Personalized TAK-660 prophylaxis may prevent bleeds in severe haemophilia A
13 Aug 2020
Findings from the PROPEL* trial presented at ISTH 2020 suggest that a personalized prophylaxis with rurioctocog alfa pegol (TAK-660) may prevent bleeds in patients with severe haemophilia A.
“Recent data suggest personalizing [TAK-660] dosing can better control/prevent bleeds without compromising [its] efficacy or safety … [Our findings] support the feasibility and efficacy of personalized TAK-660 prophylaxis by … targeting elevated factor VIII (FVIII) levels with pharmacokinetic (PK)-tailored dosing,” said the researchers.
Ninety-five participants aged 12–65 years received PK-guided TAK-660 prophylaxis targeting either 1–3 (reference; n=52) or 8–12 percent (elevated) FVIII trough activity levels (n=43) for 12 months. [ISTH 2020, abstract PB0920]

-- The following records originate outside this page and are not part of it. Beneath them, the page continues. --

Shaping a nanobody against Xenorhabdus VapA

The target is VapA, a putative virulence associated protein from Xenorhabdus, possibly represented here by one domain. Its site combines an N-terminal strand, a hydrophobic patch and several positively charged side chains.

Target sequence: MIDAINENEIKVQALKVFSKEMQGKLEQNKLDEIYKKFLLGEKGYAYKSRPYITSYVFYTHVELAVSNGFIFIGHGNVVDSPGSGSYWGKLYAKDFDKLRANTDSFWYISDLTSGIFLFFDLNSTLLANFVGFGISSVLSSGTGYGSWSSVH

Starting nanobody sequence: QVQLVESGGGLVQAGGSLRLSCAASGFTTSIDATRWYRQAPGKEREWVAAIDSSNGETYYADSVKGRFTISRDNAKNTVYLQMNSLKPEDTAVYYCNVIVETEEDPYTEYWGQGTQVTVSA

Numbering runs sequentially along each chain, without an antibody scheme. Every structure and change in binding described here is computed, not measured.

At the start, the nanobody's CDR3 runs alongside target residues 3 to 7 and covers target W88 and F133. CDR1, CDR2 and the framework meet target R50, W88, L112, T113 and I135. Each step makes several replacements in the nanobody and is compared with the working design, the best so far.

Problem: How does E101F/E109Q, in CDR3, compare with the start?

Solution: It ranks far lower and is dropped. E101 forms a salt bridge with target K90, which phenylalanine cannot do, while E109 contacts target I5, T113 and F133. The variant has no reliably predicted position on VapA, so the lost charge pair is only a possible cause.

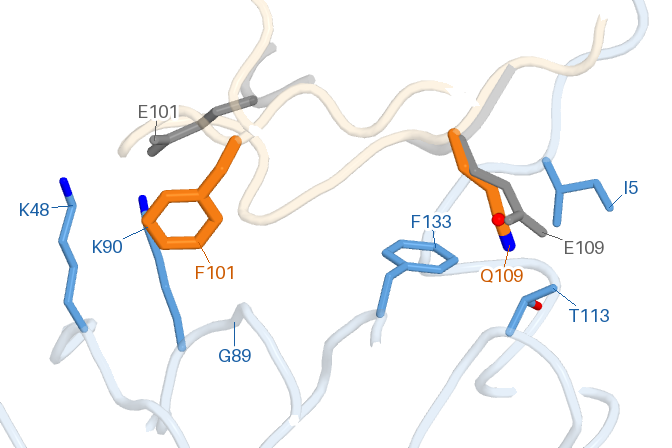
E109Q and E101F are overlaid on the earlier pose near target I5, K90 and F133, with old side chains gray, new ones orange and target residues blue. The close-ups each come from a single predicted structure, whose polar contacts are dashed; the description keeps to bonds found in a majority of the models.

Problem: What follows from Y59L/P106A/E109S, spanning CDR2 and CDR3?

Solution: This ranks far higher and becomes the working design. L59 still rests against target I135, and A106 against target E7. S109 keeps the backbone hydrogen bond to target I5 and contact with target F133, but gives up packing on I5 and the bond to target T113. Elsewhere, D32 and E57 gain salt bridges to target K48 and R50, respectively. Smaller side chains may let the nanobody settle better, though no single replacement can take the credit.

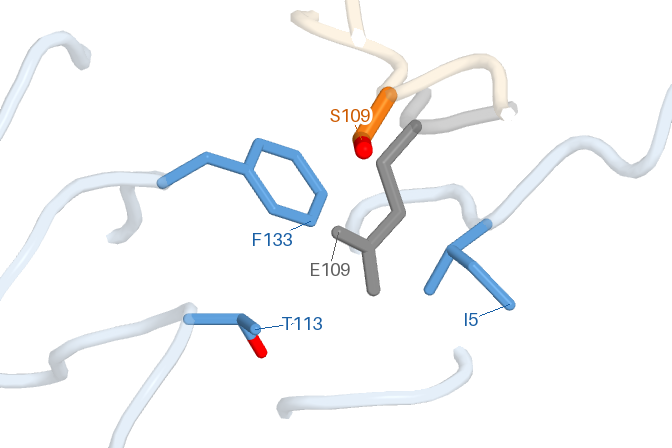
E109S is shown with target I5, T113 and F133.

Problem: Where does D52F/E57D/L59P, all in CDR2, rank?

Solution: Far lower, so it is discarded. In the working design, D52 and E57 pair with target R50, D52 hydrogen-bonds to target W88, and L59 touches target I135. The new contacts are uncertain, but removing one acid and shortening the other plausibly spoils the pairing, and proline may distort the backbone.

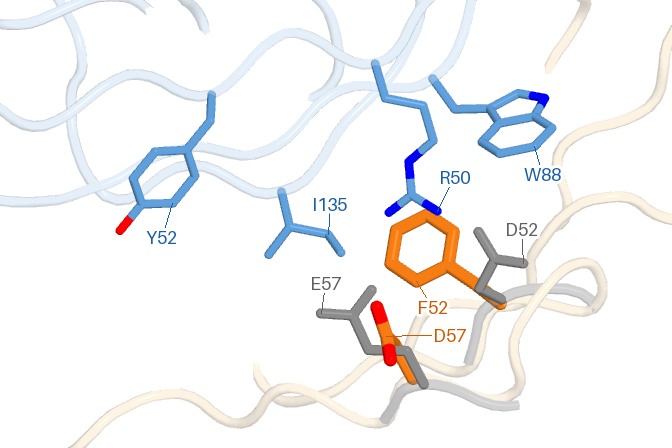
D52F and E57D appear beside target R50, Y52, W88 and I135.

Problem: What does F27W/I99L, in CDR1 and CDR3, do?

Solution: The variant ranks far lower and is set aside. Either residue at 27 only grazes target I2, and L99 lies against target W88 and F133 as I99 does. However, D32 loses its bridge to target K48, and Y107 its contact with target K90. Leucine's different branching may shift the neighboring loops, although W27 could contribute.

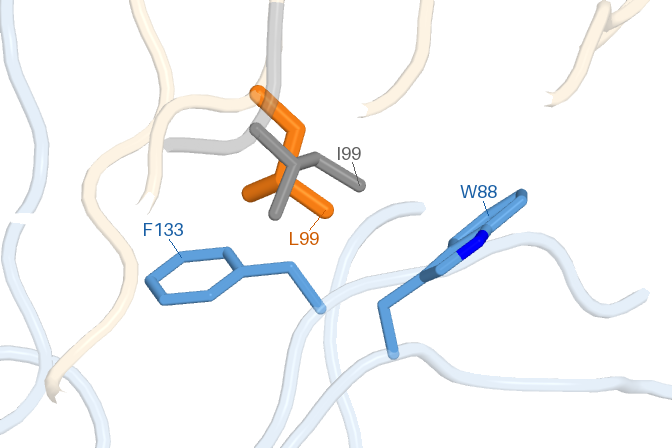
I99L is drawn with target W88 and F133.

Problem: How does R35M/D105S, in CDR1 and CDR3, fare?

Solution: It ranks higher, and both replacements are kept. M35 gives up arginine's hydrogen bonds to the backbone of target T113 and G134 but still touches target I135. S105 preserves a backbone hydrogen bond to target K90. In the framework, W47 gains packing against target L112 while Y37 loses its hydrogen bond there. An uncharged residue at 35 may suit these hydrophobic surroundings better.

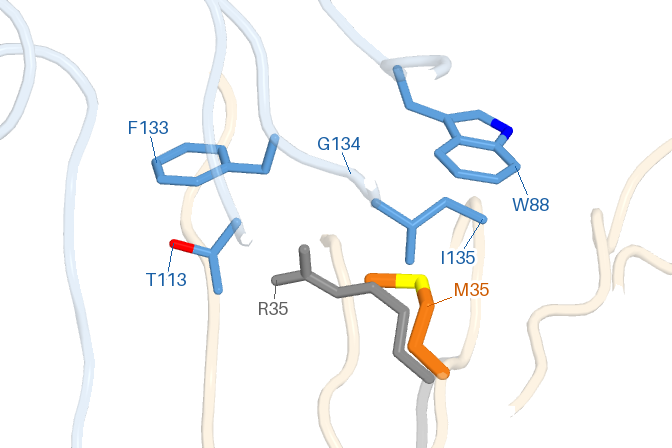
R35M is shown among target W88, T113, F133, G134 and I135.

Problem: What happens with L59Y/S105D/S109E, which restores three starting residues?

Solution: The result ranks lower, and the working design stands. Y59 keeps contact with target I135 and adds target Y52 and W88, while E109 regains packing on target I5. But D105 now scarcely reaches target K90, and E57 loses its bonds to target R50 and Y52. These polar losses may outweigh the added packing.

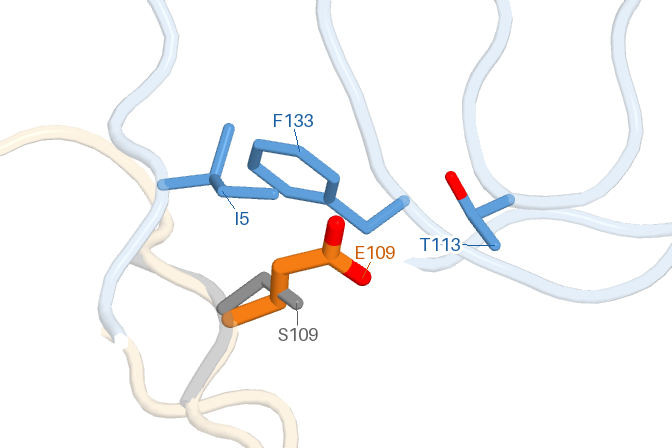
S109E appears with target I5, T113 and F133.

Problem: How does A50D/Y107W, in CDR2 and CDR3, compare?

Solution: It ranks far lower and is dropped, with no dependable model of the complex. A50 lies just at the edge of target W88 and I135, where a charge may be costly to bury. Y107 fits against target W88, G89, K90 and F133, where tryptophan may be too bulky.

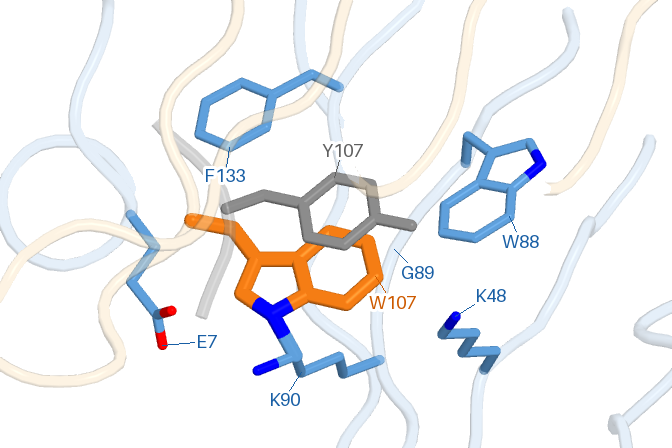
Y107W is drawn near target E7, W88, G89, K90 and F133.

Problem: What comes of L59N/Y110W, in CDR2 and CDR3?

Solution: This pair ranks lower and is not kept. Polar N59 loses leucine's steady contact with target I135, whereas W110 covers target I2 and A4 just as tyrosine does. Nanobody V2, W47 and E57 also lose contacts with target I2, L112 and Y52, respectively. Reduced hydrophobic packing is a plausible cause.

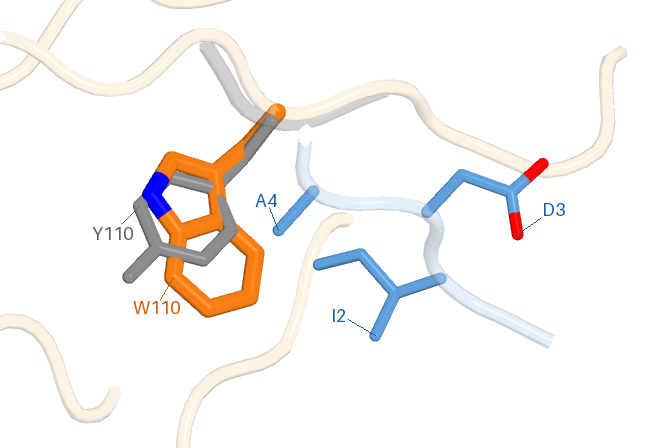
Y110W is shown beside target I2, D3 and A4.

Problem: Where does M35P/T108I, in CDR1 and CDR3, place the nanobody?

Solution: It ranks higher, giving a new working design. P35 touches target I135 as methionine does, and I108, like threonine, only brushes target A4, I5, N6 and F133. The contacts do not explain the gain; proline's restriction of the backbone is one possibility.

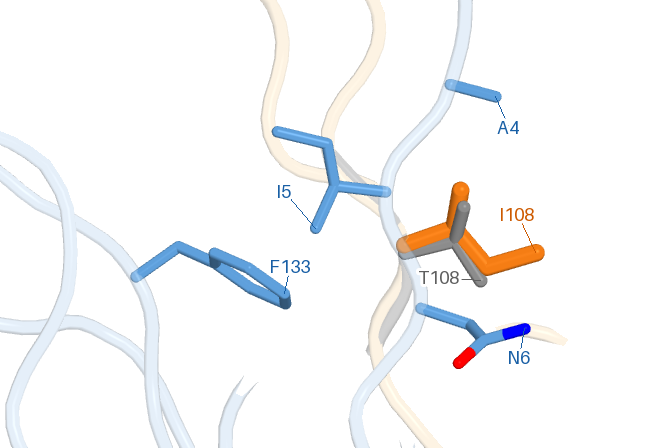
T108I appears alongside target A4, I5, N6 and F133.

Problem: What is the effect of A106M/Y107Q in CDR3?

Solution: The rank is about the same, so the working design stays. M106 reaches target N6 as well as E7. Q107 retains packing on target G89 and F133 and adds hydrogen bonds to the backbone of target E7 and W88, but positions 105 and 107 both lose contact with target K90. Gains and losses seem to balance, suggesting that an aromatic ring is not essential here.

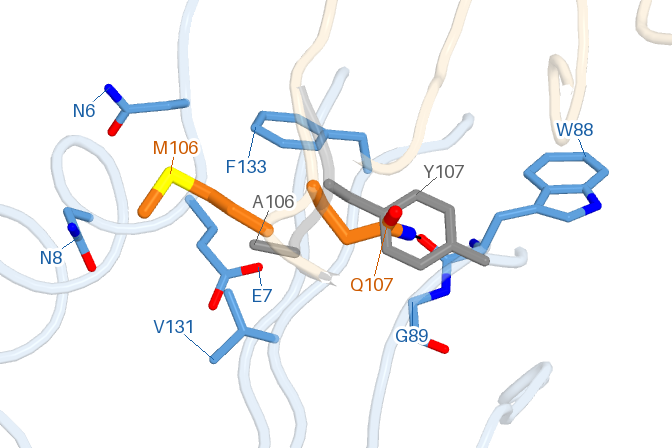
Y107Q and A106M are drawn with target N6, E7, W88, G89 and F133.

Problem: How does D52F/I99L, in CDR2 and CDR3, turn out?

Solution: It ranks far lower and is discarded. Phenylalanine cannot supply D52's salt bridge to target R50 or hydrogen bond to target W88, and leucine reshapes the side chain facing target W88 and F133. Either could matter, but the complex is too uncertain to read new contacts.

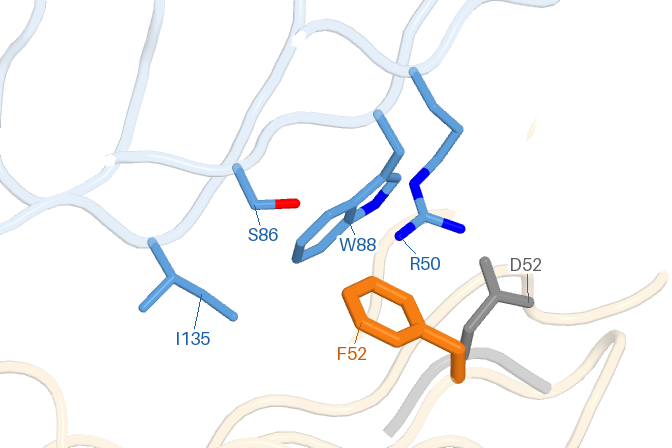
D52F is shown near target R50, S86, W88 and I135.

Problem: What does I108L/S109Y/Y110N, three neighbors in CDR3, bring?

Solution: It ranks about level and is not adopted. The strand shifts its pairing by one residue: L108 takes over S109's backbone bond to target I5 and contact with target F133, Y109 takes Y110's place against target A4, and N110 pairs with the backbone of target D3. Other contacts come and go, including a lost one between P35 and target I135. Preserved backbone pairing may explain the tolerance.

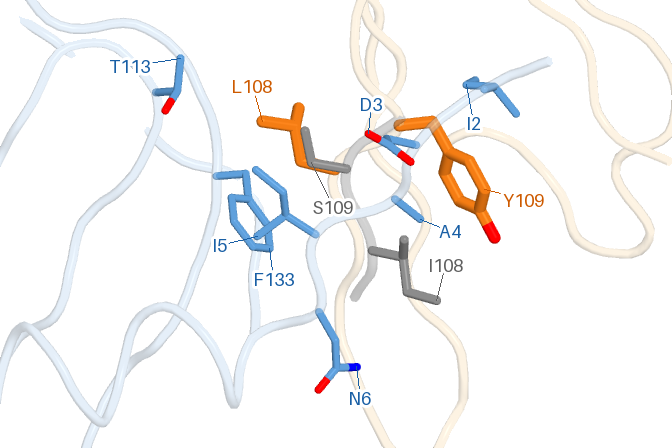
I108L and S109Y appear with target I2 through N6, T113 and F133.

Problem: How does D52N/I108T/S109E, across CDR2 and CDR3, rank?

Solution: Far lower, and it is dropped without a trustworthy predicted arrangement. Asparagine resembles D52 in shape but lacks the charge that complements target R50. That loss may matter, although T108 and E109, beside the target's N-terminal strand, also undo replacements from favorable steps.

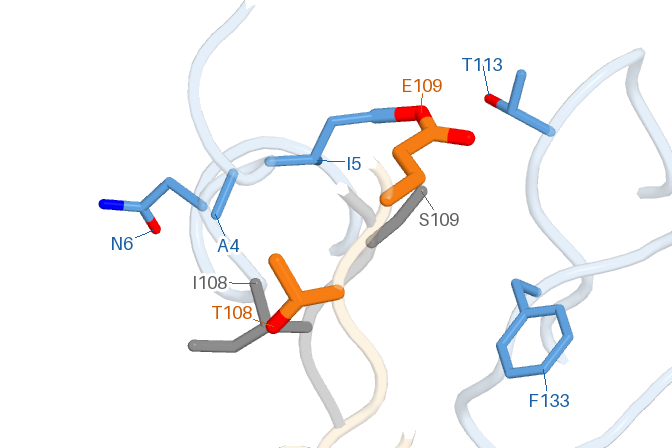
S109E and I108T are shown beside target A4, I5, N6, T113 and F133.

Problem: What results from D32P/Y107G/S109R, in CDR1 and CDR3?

Total annualized bleeding rates (ABRs) were lower with the elevated vs the reference FVIII level at an FVIII half-life of 6 to <12 hours (0.7 vs 3.5) and 12 to <18 hours (1.0 vs 2.5). Spontaneous ABRs were also lower with the elevated vs the reference FVIII levels at the same points as above (0.3 vs 2.8 and 0.6 vs 0.9, respectively), and even at 18 to <36 hours (0.5 vs 1.2).
Spontaneous joint and injury-related ABRs were also lower with the elevated vs the reference FVIII levels, be it among those with 6 to <12 hours (0.15 vs 1.9 [spontaneous] and 0.5 vs 0.9 [injury-related]) or 12 to <18 hours of FVIII half-life (0.3 vs 0.5 and 0.4 vs 1.3, respectively).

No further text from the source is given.